Exercise aim
In the records below, work out how many lines hold the word "predictions". Report the number alone.

Source material
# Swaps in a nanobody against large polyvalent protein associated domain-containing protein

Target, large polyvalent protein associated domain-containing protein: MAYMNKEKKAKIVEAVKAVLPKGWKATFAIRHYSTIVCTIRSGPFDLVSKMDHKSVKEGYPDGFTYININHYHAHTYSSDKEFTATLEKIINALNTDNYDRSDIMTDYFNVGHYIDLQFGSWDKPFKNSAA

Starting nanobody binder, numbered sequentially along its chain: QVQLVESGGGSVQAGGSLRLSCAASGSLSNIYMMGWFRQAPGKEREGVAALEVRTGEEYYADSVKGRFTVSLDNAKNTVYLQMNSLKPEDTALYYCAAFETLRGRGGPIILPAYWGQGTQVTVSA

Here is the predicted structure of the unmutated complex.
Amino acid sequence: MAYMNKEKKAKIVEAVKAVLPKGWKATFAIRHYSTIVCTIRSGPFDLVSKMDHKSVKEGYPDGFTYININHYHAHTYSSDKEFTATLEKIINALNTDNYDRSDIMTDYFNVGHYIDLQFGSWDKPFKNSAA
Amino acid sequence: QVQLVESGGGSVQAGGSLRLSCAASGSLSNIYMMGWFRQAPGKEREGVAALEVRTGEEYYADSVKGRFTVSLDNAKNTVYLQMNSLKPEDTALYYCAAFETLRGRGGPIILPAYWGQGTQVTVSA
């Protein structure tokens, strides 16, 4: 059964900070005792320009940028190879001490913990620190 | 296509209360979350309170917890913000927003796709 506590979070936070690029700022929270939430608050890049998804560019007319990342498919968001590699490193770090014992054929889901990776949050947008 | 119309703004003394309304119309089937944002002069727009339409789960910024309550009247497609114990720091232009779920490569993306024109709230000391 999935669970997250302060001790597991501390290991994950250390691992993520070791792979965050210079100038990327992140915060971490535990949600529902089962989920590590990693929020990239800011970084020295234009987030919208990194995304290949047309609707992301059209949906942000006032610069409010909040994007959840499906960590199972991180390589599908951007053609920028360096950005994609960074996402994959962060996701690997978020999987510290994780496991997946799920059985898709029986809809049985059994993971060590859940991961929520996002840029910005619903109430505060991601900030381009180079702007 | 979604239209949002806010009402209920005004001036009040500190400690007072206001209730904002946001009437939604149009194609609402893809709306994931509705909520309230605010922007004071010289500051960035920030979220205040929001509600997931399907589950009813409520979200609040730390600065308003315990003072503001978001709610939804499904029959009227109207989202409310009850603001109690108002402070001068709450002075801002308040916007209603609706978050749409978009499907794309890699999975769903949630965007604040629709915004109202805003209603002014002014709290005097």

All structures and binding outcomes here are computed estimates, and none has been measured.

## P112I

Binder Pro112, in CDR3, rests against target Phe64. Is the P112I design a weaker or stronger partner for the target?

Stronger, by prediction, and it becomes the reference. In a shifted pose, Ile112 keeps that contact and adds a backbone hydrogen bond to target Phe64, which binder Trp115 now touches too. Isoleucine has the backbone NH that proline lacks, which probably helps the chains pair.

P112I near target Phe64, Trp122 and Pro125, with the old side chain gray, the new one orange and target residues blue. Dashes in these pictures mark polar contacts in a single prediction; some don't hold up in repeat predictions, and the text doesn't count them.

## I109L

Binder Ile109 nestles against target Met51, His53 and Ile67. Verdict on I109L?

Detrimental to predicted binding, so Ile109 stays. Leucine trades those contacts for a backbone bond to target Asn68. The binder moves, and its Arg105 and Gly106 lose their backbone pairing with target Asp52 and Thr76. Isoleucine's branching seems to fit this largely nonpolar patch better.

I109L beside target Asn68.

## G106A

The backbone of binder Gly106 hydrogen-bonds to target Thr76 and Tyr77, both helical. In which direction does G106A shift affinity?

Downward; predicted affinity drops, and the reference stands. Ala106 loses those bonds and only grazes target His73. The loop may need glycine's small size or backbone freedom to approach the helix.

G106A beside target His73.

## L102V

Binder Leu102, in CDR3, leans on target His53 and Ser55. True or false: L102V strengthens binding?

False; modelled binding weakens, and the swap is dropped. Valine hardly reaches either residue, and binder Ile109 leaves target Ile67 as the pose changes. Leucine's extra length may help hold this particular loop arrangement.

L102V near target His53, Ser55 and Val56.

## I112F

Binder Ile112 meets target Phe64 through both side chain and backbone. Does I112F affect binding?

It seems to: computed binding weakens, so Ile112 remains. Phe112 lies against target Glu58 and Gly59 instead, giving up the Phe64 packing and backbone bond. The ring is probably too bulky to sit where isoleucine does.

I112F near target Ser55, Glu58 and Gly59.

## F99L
...
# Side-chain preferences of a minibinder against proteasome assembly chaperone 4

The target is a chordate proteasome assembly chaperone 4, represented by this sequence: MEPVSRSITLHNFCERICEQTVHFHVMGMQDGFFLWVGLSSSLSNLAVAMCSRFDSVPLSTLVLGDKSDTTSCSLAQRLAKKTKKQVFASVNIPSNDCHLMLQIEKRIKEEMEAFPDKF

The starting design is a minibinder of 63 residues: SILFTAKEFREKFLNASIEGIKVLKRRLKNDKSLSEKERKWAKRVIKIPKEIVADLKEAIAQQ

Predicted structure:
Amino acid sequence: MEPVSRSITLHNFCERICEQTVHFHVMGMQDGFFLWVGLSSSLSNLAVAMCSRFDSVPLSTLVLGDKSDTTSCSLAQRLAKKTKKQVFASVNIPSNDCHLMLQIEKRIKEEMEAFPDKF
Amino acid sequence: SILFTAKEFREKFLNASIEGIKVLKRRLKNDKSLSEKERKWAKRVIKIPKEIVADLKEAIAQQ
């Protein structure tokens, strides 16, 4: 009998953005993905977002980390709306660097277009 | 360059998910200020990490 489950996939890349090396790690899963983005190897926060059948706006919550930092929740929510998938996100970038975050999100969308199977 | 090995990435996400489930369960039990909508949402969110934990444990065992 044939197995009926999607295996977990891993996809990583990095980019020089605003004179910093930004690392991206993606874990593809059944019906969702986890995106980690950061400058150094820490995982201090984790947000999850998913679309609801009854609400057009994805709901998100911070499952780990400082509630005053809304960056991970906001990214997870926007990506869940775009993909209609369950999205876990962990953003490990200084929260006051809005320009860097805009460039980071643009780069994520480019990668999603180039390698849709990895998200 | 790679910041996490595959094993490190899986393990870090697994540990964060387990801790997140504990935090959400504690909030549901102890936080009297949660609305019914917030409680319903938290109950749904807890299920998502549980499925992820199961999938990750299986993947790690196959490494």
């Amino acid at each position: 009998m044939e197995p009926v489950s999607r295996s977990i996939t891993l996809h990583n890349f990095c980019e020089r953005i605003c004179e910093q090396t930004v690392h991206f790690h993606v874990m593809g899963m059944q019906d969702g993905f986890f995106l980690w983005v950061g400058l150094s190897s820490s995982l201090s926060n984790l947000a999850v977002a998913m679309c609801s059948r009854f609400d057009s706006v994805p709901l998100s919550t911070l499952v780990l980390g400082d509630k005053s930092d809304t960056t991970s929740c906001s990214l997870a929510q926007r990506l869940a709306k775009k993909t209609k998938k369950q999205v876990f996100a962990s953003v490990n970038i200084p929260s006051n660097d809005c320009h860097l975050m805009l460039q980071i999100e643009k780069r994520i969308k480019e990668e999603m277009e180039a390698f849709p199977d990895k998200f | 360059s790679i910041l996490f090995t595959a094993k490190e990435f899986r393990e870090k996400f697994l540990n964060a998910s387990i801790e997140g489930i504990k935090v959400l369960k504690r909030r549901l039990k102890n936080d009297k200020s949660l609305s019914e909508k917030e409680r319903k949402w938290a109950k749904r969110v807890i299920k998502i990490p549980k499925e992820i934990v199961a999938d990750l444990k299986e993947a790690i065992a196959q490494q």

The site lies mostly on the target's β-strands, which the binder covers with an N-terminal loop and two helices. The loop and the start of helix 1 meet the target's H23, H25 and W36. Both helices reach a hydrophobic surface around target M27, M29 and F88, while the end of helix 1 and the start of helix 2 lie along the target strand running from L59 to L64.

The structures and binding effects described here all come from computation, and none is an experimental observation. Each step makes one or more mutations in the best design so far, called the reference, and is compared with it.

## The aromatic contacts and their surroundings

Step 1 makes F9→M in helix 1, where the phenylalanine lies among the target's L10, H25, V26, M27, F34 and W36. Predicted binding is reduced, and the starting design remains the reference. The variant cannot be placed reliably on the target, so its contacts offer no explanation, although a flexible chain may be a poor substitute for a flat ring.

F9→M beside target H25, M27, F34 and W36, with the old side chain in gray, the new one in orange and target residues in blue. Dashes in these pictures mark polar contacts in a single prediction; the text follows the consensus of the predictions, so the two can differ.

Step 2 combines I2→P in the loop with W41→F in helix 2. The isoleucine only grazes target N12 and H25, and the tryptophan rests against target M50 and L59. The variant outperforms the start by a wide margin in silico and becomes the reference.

Worked solution
2